==== Dataset records ====

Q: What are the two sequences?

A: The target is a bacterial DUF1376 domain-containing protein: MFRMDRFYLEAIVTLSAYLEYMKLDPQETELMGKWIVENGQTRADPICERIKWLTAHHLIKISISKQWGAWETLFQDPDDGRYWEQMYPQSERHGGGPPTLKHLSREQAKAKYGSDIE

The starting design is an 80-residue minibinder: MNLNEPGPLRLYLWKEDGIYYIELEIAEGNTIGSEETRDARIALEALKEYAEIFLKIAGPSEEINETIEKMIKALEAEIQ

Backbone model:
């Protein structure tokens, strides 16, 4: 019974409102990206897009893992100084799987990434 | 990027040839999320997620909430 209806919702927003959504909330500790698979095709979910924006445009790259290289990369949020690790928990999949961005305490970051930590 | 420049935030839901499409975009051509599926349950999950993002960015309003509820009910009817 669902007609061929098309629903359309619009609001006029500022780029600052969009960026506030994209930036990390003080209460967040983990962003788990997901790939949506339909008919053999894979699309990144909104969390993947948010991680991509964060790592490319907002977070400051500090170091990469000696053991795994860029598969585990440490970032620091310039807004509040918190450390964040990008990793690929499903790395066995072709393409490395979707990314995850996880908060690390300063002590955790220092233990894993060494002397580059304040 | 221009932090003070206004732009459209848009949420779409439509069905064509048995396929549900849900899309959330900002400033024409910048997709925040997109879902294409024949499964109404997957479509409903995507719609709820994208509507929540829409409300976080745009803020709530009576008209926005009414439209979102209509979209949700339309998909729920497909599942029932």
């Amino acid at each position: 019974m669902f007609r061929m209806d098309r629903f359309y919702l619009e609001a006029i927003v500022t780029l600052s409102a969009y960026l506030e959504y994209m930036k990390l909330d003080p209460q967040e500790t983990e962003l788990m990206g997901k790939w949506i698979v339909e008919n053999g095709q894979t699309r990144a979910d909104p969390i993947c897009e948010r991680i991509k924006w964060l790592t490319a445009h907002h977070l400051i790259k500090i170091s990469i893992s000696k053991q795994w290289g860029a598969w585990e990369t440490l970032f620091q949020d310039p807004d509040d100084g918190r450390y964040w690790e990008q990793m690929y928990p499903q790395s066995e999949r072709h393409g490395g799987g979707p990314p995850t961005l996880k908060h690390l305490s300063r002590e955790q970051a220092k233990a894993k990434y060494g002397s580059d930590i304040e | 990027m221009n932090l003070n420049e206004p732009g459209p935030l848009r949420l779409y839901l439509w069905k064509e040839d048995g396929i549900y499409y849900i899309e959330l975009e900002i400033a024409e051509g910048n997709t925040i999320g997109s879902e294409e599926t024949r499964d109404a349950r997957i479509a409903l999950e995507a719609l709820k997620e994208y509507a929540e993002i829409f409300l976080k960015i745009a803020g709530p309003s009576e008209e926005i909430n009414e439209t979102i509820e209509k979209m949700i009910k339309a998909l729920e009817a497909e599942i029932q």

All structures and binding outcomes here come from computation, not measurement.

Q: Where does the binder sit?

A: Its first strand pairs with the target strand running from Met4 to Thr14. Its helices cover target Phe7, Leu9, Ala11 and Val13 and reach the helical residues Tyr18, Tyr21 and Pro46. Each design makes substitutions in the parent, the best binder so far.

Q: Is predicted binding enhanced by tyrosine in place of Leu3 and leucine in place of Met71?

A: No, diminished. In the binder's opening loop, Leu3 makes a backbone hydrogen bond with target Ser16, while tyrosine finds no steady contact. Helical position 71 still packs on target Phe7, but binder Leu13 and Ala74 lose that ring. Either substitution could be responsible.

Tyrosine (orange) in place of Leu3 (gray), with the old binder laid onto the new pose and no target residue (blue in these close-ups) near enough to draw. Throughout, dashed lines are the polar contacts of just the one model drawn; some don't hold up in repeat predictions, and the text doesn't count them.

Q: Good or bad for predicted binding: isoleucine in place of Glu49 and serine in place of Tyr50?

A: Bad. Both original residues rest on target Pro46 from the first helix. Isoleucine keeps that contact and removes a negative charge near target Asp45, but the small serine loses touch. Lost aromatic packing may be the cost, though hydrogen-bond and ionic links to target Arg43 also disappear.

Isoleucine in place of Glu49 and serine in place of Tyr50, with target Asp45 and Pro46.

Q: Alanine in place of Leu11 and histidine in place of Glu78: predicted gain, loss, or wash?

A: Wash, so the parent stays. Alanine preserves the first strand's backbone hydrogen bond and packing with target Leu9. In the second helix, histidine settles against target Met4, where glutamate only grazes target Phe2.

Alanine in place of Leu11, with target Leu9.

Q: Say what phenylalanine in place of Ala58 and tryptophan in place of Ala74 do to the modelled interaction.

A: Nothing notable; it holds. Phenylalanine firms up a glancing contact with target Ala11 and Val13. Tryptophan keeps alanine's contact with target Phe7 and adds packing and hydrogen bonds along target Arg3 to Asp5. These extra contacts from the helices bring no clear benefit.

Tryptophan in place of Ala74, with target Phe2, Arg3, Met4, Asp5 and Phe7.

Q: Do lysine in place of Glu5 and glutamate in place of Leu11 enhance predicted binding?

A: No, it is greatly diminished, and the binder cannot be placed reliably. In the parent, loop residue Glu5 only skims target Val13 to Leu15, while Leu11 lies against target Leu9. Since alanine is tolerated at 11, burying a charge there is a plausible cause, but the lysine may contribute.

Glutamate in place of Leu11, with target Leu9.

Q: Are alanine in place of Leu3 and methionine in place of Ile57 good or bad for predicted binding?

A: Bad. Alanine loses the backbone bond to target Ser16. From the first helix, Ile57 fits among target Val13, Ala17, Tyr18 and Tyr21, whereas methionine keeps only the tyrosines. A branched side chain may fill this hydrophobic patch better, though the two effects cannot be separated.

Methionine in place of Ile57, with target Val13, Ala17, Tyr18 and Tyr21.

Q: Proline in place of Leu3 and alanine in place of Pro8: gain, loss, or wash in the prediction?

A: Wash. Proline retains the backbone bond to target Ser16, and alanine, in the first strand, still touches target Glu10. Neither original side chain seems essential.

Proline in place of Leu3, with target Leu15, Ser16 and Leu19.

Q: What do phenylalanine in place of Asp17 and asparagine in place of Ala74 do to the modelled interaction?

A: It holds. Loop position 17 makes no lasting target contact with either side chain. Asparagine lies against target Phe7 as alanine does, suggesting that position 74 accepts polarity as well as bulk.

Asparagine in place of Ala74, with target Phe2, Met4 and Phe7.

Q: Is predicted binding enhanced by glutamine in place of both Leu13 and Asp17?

====

- [Instructions for the task]: Before answering, count every line of the records that contains "interaction"; the answer is that number and nothing more.

- [Written answer]: 2